DATA SHOWN below:

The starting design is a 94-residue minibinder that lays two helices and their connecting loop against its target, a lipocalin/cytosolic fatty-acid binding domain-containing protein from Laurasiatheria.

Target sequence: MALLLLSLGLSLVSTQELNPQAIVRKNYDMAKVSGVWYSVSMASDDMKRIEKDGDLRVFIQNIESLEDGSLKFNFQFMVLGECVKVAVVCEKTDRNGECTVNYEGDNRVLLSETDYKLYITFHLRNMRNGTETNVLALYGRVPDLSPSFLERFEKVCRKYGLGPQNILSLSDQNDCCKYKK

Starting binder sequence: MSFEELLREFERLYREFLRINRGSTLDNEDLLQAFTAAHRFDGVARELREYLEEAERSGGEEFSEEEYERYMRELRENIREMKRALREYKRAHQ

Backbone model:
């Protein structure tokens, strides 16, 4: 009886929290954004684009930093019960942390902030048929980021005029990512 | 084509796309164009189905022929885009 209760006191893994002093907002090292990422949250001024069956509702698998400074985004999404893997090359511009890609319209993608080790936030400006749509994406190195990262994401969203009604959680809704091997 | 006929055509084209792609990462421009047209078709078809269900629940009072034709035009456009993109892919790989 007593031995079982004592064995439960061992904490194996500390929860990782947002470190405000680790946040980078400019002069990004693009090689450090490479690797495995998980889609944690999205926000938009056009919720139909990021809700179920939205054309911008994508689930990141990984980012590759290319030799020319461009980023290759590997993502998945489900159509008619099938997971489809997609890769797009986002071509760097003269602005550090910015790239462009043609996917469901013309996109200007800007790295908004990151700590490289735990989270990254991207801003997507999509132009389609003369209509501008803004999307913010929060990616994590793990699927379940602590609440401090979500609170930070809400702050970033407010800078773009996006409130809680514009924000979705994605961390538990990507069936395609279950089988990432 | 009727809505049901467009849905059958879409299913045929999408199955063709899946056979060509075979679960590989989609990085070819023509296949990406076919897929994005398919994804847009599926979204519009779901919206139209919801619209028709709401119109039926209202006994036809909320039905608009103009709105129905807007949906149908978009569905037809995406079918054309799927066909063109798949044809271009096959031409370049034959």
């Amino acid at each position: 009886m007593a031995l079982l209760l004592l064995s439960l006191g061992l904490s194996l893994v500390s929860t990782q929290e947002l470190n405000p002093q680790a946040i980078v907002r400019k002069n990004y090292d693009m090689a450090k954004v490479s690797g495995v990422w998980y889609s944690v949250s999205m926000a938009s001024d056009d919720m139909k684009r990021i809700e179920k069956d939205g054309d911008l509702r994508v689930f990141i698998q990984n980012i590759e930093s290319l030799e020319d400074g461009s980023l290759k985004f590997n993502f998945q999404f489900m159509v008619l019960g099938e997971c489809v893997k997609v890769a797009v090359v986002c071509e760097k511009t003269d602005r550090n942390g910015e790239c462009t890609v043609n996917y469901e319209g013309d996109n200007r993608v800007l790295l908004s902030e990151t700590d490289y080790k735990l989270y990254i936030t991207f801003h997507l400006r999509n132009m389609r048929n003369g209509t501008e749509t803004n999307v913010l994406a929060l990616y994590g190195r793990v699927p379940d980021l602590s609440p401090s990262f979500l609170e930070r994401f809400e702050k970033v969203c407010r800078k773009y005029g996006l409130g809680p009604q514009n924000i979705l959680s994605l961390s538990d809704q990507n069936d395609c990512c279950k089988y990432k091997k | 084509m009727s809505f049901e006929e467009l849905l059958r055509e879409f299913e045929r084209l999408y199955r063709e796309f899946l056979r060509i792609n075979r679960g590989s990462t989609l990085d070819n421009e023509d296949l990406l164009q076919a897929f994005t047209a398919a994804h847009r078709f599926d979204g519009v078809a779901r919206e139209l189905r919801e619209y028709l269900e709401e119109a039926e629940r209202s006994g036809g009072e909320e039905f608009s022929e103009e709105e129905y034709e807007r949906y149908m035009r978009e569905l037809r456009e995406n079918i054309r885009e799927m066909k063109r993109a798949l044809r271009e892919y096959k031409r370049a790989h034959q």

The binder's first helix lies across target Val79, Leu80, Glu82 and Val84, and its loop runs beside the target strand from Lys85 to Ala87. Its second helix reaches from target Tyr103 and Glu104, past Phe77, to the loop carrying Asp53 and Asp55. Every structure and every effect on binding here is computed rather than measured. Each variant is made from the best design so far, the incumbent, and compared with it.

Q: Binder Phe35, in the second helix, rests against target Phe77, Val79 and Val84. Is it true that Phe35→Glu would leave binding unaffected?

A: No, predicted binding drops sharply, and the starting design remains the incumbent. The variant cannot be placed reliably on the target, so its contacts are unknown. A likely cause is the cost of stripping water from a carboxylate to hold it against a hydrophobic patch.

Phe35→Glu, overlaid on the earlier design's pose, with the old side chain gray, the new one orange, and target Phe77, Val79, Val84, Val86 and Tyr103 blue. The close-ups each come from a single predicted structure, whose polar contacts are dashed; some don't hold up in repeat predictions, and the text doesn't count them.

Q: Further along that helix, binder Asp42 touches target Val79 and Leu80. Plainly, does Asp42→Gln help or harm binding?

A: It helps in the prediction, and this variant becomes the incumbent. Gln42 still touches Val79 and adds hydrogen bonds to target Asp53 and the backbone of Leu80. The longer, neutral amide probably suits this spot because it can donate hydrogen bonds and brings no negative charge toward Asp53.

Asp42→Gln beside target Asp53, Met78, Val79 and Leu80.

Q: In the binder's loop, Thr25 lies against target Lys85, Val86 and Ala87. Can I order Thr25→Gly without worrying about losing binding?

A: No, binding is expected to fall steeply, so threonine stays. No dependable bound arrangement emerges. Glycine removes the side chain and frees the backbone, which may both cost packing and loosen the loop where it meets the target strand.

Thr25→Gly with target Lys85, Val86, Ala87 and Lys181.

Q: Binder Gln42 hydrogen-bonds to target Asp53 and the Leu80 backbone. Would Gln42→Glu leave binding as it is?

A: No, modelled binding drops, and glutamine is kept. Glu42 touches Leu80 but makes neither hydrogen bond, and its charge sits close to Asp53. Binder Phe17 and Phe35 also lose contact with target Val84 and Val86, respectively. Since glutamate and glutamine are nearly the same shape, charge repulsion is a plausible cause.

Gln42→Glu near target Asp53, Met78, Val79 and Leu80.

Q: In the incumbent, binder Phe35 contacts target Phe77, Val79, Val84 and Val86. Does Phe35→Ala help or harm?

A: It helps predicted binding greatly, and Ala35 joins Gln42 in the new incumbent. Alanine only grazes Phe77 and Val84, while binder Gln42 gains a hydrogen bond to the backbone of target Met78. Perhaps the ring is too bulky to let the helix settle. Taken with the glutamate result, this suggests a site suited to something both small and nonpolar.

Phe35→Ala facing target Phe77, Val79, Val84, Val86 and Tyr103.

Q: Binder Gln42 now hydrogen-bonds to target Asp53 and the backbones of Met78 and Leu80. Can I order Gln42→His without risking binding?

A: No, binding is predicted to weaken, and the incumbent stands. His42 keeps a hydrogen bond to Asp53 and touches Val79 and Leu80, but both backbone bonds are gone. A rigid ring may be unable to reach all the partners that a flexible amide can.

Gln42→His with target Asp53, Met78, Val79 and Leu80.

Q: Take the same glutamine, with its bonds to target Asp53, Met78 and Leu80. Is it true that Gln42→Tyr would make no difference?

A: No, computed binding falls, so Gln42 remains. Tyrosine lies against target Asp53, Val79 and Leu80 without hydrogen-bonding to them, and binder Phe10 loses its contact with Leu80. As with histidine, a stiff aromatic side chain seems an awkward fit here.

End of DATA SHOWN.
DATA SHOWN below:

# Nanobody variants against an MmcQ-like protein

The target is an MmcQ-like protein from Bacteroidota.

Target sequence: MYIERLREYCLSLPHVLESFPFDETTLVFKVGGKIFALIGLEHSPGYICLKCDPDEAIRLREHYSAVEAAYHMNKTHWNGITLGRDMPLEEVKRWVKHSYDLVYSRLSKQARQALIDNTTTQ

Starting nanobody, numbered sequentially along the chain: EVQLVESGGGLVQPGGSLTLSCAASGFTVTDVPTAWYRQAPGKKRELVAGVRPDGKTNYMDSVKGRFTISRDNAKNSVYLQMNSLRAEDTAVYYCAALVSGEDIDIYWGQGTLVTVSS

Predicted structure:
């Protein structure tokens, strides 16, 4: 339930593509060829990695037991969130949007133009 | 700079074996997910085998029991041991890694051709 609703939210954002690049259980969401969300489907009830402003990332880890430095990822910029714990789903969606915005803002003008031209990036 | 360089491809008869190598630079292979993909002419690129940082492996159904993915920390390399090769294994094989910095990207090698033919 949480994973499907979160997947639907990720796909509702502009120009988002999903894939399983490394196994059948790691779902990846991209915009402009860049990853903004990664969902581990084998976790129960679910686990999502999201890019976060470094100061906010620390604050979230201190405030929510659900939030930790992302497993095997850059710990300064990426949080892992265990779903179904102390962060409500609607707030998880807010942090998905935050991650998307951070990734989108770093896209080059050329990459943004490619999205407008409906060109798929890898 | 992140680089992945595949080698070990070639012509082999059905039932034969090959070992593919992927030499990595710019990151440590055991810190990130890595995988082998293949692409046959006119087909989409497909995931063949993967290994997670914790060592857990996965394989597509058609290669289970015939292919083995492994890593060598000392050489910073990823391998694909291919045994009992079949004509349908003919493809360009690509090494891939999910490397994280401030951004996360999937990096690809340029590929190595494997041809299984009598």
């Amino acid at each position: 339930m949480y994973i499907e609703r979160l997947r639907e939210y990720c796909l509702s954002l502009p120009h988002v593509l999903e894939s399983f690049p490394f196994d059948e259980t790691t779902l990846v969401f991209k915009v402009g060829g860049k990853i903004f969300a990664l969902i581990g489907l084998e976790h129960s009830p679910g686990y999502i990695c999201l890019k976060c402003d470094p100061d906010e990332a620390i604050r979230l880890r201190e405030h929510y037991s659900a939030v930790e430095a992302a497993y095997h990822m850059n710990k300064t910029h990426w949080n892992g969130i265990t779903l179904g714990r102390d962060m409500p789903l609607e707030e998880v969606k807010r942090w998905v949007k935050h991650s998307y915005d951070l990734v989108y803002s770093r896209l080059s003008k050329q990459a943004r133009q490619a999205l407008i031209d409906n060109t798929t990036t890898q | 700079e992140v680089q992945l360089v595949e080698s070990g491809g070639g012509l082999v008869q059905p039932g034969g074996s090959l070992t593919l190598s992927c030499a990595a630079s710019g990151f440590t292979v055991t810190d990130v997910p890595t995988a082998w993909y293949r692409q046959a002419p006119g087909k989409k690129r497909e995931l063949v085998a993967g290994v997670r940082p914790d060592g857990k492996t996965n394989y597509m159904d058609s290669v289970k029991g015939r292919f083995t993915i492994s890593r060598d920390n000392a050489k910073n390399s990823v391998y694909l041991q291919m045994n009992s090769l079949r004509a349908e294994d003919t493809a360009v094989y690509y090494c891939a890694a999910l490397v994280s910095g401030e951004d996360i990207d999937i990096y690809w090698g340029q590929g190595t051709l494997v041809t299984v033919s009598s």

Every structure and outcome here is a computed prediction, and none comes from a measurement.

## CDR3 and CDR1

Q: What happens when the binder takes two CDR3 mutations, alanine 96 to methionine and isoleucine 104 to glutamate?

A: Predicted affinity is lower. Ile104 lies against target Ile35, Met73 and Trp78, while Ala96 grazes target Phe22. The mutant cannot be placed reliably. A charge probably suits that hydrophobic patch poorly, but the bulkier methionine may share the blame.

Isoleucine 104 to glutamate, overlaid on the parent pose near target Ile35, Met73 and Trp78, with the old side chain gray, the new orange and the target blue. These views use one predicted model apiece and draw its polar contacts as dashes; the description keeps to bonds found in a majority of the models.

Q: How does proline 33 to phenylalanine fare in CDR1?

End of DATA SHOWN.

AIM OF THE TASK -
Your reply is to repeat, unchanged, the lines above running from the one with "Gln42→His with target" up to and including the one with "Q: Take the".

COMPLETED EXERCISE -
Gln42→His with target Asp53, Met78, Val79 and Leu80.

Q: Take the same glutamine, with its bonds to target Asp53, Met78 and Leu80. Is it true that Gln42→Tyr would make no difference?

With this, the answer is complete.